Each line of the listing where "impair" appears should be reported.

** RECORDS **
»»
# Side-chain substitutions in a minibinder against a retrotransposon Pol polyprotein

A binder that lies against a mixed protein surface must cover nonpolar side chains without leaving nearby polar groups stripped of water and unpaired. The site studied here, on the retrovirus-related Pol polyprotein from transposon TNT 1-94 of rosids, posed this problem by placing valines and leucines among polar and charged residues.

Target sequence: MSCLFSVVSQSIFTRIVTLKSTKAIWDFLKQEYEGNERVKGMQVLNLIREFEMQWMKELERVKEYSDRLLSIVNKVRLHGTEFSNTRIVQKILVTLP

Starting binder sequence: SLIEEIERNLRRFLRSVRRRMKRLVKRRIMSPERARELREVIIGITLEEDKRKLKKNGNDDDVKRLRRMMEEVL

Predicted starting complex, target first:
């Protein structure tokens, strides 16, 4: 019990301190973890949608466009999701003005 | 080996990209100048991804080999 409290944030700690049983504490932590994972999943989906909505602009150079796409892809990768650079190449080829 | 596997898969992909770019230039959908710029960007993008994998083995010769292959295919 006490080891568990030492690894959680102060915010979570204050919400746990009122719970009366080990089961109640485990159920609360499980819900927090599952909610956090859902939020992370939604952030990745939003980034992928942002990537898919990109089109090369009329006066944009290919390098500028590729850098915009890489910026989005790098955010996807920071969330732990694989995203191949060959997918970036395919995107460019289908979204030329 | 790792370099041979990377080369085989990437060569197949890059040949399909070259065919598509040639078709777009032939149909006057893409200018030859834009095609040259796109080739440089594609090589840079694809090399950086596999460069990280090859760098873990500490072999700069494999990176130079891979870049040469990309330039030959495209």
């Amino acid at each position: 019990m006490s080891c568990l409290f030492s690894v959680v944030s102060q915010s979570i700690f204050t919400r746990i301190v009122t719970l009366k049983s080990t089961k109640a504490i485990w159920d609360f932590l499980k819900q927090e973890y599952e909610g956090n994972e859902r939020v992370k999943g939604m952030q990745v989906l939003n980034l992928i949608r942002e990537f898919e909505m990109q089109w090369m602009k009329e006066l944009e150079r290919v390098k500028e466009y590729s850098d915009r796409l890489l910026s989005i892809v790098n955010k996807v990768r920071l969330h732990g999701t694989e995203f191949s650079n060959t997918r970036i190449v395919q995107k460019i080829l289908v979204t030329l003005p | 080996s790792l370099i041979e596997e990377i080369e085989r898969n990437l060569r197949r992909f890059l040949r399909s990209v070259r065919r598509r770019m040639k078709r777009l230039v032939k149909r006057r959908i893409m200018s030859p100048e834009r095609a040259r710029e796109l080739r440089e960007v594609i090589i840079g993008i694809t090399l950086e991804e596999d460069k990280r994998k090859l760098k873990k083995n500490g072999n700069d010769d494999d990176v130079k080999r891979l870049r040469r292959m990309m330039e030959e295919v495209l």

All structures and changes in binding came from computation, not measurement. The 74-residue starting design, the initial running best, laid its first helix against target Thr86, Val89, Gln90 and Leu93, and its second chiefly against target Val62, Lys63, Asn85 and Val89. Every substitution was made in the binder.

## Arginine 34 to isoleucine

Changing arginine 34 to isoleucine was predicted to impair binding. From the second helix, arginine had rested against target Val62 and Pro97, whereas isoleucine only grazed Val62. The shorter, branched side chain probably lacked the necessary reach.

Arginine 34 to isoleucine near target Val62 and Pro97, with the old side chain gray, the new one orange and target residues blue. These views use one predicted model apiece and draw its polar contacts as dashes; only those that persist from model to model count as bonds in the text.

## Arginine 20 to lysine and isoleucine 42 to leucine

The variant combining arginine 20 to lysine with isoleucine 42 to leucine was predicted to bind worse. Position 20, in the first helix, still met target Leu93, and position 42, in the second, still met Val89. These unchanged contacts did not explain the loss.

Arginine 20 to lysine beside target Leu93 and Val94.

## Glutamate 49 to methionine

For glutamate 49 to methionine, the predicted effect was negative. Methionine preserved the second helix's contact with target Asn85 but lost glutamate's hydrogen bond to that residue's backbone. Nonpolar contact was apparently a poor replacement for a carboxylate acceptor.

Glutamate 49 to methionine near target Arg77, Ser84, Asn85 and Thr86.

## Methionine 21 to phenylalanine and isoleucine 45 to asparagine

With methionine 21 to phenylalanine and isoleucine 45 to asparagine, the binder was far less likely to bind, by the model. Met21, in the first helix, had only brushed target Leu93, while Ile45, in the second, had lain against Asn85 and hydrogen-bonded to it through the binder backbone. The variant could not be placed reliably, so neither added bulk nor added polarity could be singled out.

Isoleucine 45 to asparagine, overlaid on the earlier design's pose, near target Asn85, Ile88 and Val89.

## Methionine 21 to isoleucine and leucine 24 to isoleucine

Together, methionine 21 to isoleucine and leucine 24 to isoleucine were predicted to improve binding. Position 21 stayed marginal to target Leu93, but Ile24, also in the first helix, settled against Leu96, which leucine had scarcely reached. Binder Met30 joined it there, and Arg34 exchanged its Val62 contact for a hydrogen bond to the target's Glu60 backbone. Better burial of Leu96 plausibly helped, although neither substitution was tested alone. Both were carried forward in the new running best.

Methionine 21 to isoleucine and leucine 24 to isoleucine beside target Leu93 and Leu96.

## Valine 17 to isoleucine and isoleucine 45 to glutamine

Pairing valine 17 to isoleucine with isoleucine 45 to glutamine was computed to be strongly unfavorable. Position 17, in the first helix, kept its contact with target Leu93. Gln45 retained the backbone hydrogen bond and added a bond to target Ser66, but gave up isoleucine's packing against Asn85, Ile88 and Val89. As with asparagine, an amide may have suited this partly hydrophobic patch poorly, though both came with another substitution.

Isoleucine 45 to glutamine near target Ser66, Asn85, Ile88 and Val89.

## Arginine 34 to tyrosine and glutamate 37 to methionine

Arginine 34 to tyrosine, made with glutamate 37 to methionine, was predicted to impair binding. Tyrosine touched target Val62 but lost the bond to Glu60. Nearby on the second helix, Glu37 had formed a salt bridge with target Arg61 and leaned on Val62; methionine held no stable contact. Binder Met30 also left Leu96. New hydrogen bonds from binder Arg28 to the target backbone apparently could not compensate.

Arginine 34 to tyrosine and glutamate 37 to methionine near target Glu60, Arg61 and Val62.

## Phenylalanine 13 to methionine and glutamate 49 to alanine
««
** ANSWER TO THIS TASK **
Changing arginine 34 to isoleucine was predicted to impair binding. From the second helix, arginine had rested against target Val62 and Pro97, whereas isoleucine only grazed Val62. The shorter, branched side chain probably lacked the necessary reach.
Arginine 34 to tyrosine, made with glutamate 37 to methionine, was predicted to impair binding. Tyrosine touched target Val62 but lost the bond to Glu60. Nearby on the second helix, Glu37 had formed a salt bridge with target Arg61 and leaned on Val62; methionine held no stable contact. Binder Met30 also left Leu96. New hydrogen bonds from binder Arg28 to the target backbone apparently could not compensate.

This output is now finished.